#### Data for review
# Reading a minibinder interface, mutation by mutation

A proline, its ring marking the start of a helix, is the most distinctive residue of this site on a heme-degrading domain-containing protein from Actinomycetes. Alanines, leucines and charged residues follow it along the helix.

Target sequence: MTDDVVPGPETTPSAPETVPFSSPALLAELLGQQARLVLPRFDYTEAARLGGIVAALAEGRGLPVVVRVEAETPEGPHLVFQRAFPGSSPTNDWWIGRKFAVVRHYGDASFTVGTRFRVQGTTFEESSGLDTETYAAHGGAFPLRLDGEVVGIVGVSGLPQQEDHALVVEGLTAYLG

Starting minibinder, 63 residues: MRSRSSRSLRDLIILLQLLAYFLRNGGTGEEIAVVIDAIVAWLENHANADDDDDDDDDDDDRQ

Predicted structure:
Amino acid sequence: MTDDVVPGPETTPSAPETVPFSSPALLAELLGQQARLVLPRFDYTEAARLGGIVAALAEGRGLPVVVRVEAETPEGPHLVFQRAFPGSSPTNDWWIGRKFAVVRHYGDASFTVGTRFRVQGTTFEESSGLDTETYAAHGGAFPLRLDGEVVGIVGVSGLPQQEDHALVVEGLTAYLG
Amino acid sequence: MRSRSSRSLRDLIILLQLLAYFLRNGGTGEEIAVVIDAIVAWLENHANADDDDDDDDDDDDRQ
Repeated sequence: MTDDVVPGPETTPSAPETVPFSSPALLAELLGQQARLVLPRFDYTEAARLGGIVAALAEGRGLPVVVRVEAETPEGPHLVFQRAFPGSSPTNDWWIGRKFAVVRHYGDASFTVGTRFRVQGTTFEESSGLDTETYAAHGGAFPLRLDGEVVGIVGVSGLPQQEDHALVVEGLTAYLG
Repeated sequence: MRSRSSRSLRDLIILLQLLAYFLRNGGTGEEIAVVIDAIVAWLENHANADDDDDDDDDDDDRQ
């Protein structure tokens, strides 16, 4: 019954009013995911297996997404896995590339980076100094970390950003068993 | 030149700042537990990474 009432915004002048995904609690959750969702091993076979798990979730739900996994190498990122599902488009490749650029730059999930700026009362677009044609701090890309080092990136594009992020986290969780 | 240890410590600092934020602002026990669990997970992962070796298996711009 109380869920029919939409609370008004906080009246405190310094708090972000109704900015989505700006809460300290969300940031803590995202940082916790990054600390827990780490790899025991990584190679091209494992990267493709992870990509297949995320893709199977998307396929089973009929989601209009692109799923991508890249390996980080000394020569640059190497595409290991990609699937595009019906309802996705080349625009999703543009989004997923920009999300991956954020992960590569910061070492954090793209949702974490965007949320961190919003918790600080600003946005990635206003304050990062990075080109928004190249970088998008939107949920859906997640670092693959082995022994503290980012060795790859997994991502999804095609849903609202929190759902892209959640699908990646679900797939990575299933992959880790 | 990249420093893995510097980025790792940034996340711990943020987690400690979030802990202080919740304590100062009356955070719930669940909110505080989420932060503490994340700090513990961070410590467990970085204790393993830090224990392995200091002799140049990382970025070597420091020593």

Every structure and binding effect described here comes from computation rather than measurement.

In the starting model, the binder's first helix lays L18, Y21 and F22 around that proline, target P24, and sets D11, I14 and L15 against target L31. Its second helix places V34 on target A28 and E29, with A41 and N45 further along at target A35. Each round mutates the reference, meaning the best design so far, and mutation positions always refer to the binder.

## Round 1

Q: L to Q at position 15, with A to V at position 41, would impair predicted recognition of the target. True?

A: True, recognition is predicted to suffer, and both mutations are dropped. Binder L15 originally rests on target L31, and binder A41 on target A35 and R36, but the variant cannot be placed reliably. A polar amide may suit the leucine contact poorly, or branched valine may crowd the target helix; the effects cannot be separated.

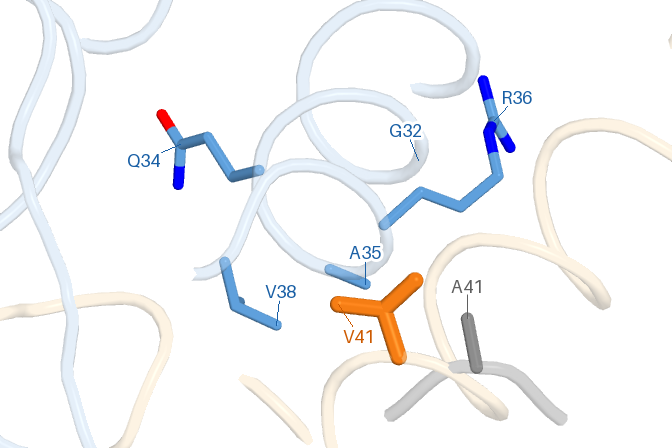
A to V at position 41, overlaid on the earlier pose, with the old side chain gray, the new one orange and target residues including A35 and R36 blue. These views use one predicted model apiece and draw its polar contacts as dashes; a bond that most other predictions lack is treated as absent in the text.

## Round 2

#### Problem description
Transcribe each record exactly as it appears, but omit every picture.

#### Response to the exercise
# Reading a minibinder interface, mutation by mutation

A proline, its ring marking the start of a helix, is the most distinctive residue of this site on a heme-degrading domain-containing protein from Actinomycetes. Alanines, leucines and charged residues follow it along the helix.

Target sequence: MTDDVVPGPETTPSAPETVPFSSPALLAELLGQQARLVLPRFDYTEAARLGGIVAALAEGRGLPVVVRVEAETPEGPHLVFQRAFPGSSPTNDWWIGRKFAVVRHYGDASFTVGTRFRVQGTTFEESSGLDTETYAAHGGAFPLRLDGEVVGIVGVSGLPQQEDHALVVEGLTAYLG

Starting minibinder, 63 residues: MRSRSSRSLRDLIILLQLLAYFLRNGGTGEEIAVVIDAIVAWLENHANADDDDDDDDDDDDRQ

Predicted structure:
Amino acid sequence: MTDDVVPGPETTPSAPETVPFSSPALLAELLGQQARLVLPRFDYTEAARLGGIVAALAEGRGLPVVVRVEAETPEGPHLVFQRAFPGSSPTNDWWIGRKFAVVRHYGDASFTVGTRFRVQGTTFEESSGLDTETYAAHGGAFPLRLDGEVVGIVGVSGLPQQEDHALVVEGLTAYLG
Amino acid sequence: MRSRSSRSLRDLIILLQLLAYFLRNGGTGEEIAVVIDAIVAWLENHANADDDDDDDDDDDDRQ
Repeated sequence: MTDDVVPGPETTPSAPETVPFSSPALLAELLGQQARLVLPRFDYTEAARLGGIVAALAEGRGLPVVVRVEAETPEGPHLVFQRAFPGSSPTNDWWIGRKFAVVRHYGDASFTVGTRFRVQGTTFEESSGLDTETYAAHGGAFPLRLDGEVVGIVGVSGLPQQEDHALVVEGLTAYLG
Repeated sequence: MRSRSSRSLRDLIILLQLLAYFLRNGGTGEEIAVVIDAIVAWLENHANADDDDDDDDDDDDRQ
């Protein structure tokens, strides 16, 4: 019954009013995911297996997404896995590339980076100094970390950003068993 | 030149700042537990990474 009432915004002048995904609690959750969702091993076979798990979730739900996994190498990122599902488009490749650029730059999930700026009362677009044609701090890309080092990136594009992020986290969780 | 240890410590600092934020602002026990669990997970992962070796298996711009 109380869920029919939409609370008004906080009246405190310094708090972000109704900015989505700006809460300290969300940031803590995202940082916790990054600390827990780490790899025991990584190679091209494992990267493709992870990509297949995320893709199977998307396929089973009929989601209009692109799923991508890249390996980080000394020569640059190497595409290991990609699937595009019906309802996705080349625009999703543009989004997923920009999300991956954020992960590569910061070492954090793209949702974490965007949320961190919003918790600080600003946005990635206003304050990062990075080109928004190249970088998008939107949920859906997640670092693959082995022994503290980012060795790859997994991502999804095609849903609202929190759902892209959640699908990646679900797939990575299933992959880790 | 990249420093893995510097980025790792940034996340711990943020987690400690979030802990202080919740304590100062009356955070719930669940909110505080989420932060503490994340700090513990961070410590467990970085204790393993830090224990392995200091002799140049990382970025070597420091020593």

Every structure and binding effect described here comes from computation rather than measurement.

In the starting model, the binder's first helix lays L18, Y21 and F22 around that proline, target P24, and sets D11, I14 and L15 against target L31. Its second helix places V34 on target A28 and E29, with A41 and N45 further along at target A35. Each round mutates the reference, meaning the best design so far, and mutation positions always refer to the binder.

## Round 1

Q: L to Q at position 15, with A to V at position 41, would impair predicted recognition of the target. True?

A: True, recognition is predicted to suffer, and both mutations are dropped. Binder L15 originally rests on target L31, and binder A41 on target A35 and R36, but the variant cannot be placed reliably. A polar amide may suit the leucine contact poorly, or branched valine may crowd the target helix; the effects cannot be separated.

A to V at position 41, overlaid on the earlier pose, with the old side chain gray, the new one orange and target residues including A35 and R36 blue. These views use one predicted model apiece and draw its polar contacts as dashes; a bond that most other predictions lack is treated as absent in the text.

## Round 2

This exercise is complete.